Beachy also demonstrated a continuing requirement for Hedgehog signaling in maintenance and regeneration of multiple adult tissues, entailing reciprocal signaling between epithelial and mesenchymal cells. Beachy showed that this Hedgehog-driven epithelial-mesenchymal feedback loop operates in many organs, including bladder, prostate, pancreas, and colon, thus suggesting new treatments for certain degenerative diseases and cancers.

=== 4. Human therapies ===
When Beachy initiated his work on Hedgehog in the 1990s, there were few—if any—pharmacologic tools to modulate developmental signaling pathways. In a story, Beachy discovered such tools for Hedgehog. In the 1950s, one-eyed cyclopic lambs were born in Idaho, attributable to a plant-derived compound, cyclopamine. Beachy noted the similarity to cyclopic Shh^{-/-} mice and in a leap demonstrated that cyclopamine inhibits Hedgehog signaling. Beachy’s lab pioneered small molecule Hedgehog pathway inhibitors and showed such inhibitors can treat cancers caused by dysregulated Hedgehog pathway activity, including a mouse model of the childhood brain cancer, medulloblastoma. Collectively, cyclopamine and other synthetic Hedgehog pathway modulators discovered by Beachy have provided a powerful and widely used pharmacological toolkit.

Publications and patents from Beachy’s laboratory have now led to the FDA approval of three Hedgehog pathway inhibitors (vismodegib, sonidegib, and glasdegib, all cyclopamine mimics) that have been approved by the FDA as therapeutics for advanced basal cell carcinoma and acute myelogenous leukemia, with therapeutic use for additional Hedgehog-linked cancers and other indications such as fibrosis likely to receive FDA approval in the future.

== Career ==
After receiving his Ph.D, he worked as an independent fellow (Staff Associate) at the Carnegie Institution's Department of Embryology in Baltimore for two years. He then accepted a faculty position at the Johns Hopkins University School of Medicine and in the Howard Hughes Medical Institute. In 2006, Beachy moved from Johns Hopkins to  Stanford University School of Medicine, where he has been affiliated with the Institute for Stem Cell Biology and Regenerative Medicine and has held appointments in the Departments of Developmental Biology, Biochemistry, and Urology.

== Early life ==
Beachy was born in Red Lake, Ontario, Canada, on October 25, 1958. Beachy spent eight of his early years of life in the hills of central Puerto Rico. His father was a pastor of a rural church. He attended a school taught in Spanish during the day and then learned to read and write English once he came home from school. At nine, Beachy and his family returned to their home base of Goshen, Indiana where he began attending public school. At the early age of 16, Beachy headed off to Goshen College which was very close to home.
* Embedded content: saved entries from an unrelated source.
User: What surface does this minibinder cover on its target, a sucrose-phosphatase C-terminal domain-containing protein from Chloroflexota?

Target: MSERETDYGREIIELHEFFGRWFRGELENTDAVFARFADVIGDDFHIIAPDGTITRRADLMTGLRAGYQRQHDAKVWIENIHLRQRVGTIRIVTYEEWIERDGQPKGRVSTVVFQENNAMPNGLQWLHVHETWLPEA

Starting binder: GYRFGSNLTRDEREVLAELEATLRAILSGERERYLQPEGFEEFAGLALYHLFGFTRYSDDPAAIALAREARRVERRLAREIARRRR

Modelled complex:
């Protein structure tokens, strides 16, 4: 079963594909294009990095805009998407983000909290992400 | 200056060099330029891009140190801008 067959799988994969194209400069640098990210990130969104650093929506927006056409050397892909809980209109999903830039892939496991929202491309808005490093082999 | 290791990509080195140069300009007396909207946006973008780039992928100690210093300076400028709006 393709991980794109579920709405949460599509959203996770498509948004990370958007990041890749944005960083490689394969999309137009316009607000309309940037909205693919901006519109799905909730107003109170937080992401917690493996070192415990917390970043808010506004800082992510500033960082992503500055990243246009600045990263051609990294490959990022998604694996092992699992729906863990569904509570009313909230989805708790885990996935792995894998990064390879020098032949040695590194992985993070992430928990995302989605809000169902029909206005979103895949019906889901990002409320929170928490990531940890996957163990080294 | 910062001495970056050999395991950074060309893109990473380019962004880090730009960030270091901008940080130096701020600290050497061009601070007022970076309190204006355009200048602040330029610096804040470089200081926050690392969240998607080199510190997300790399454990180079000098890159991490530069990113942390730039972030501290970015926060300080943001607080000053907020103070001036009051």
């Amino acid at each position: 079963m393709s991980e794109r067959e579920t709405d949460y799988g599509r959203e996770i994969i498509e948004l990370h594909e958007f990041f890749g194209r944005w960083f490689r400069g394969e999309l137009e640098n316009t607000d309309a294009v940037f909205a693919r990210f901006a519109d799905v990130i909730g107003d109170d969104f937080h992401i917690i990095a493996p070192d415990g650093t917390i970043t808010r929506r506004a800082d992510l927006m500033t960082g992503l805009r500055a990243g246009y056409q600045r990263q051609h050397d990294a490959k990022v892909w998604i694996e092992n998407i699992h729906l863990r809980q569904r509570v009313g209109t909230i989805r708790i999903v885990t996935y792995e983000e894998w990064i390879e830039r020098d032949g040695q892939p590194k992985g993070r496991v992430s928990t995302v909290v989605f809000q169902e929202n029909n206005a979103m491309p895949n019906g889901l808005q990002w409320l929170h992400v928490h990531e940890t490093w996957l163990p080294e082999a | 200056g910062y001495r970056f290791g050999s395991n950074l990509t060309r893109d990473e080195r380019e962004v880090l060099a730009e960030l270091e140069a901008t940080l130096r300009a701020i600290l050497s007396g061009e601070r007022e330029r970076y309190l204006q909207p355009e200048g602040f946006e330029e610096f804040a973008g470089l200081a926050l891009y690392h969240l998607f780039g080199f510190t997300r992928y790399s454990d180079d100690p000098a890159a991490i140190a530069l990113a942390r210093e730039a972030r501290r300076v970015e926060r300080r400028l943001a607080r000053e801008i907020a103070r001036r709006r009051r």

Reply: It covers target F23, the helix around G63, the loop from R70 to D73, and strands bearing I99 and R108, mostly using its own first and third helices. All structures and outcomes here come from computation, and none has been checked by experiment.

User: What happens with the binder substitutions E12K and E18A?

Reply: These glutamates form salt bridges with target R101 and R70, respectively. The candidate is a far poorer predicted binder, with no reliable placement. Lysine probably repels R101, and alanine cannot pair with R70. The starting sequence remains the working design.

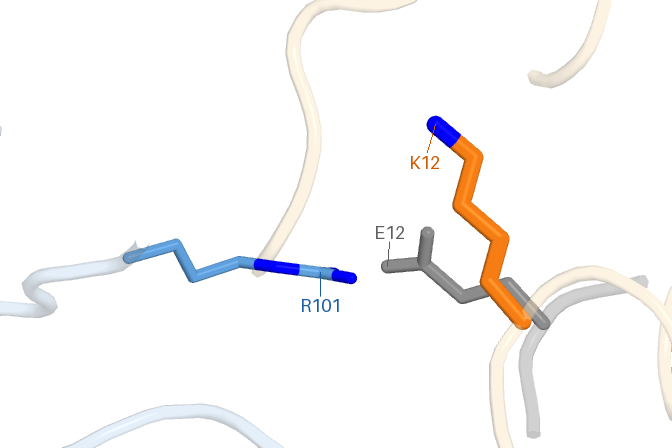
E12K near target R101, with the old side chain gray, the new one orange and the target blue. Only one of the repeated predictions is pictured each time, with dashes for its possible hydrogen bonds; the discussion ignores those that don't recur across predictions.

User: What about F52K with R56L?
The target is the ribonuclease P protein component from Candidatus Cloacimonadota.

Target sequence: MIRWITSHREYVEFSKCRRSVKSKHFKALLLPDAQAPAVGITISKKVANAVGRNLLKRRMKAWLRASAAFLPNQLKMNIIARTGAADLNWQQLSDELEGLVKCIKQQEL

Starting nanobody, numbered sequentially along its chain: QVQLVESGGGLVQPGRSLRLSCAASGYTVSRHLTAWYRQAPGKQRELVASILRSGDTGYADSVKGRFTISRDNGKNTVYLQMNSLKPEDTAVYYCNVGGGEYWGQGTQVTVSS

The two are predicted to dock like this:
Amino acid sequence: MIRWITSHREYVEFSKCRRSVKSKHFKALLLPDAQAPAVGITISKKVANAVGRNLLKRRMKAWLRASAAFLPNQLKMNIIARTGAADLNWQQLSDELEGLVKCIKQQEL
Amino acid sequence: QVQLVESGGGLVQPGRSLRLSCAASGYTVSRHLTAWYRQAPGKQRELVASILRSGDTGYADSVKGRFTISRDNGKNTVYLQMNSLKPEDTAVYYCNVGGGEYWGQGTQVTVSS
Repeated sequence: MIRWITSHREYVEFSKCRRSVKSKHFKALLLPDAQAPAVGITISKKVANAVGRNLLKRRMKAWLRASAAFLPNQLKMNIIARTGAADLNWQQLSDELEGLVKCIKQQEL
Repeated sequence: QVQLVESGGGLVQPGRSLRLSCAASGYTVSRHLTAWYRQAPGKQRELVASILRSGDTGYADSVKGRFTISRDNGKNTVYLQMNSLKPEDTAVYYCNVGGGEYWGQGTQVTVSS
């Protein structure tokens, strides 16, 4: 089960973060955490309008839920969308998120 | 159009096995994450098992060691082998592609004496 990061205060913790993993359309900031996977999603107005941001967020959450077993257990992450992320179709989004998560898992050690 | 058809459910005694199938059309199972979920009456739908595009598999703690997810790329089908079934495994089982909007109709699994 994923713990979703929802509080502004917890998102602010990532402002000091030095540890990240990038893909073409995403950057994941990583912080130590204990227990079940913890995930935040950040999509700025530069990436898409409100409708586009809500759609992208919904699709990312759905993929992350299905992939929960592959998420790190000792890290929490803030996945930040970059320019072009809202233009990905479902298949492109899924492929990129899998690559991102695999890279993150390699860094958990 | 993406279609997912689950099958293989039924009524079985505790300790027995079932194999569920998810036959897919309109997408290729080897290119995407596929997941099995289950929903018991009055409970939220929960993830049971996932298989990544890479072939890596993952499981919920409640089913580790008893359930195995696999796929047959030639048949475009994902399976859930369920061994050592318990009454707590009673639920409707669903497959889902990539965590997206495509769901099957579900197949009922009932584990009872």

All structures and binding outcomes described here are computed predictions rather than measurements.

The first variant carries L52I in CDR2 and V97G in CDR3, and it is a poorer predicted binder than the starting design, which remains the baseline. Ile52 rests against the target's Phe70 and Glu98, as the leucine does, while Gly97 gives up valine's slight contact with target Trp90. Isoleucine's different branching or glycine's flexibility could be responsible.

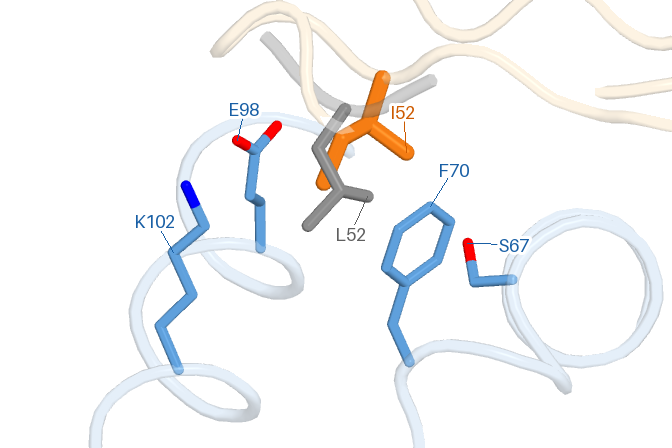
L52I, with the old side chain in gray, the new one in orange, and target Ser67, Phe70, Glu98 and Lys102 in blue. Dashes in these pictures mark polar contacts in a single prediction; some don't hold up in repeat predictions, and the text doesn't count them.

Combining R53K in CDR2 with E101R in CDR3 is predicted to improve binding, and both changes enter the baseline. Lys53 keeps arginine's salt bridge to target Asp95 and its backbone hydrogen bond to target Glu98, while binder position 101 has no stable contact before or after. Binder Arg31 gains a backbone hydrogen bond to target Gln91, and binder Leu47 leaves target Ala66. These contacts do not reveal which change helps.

At this time, Beachy still did not know of his love for science. “Unlike many people who knew they were going to be scientists from a very early age, I didn't decide that I would try to become a scientist until fairly late on in college,” he says.

==Education==
Beachy received his bachelor's degree in natural sciences at Goshen College. Beachy first envisioned himself as a doctor, but eventually decided to pursue biological research. He became interested in this field after reading a serialized form of Horace Freeland Judson's book, The Eighth Day of Creation in The New Yorker. "Reading those articles got me excited about molecular biology," says Beachy. After graduating, he continued to do more research and took chemistry courses at the nearby South Bend campus of Indiana University. He then decided to attend graduate school at Stanford University and studied the molecular genetics of fruit fly development with David Hogness. Beachy earned his Ph.D. in biochemistry in 1986 at Stanford for research into the Ultrabithorax homeotic gene and its products.

==Personal life==
Beachy is married to Katrin Andreasson and is the brother of historian Robert M. Beachy, and a cousin of biologist Roger N. Beachy and author Stephen Beachy.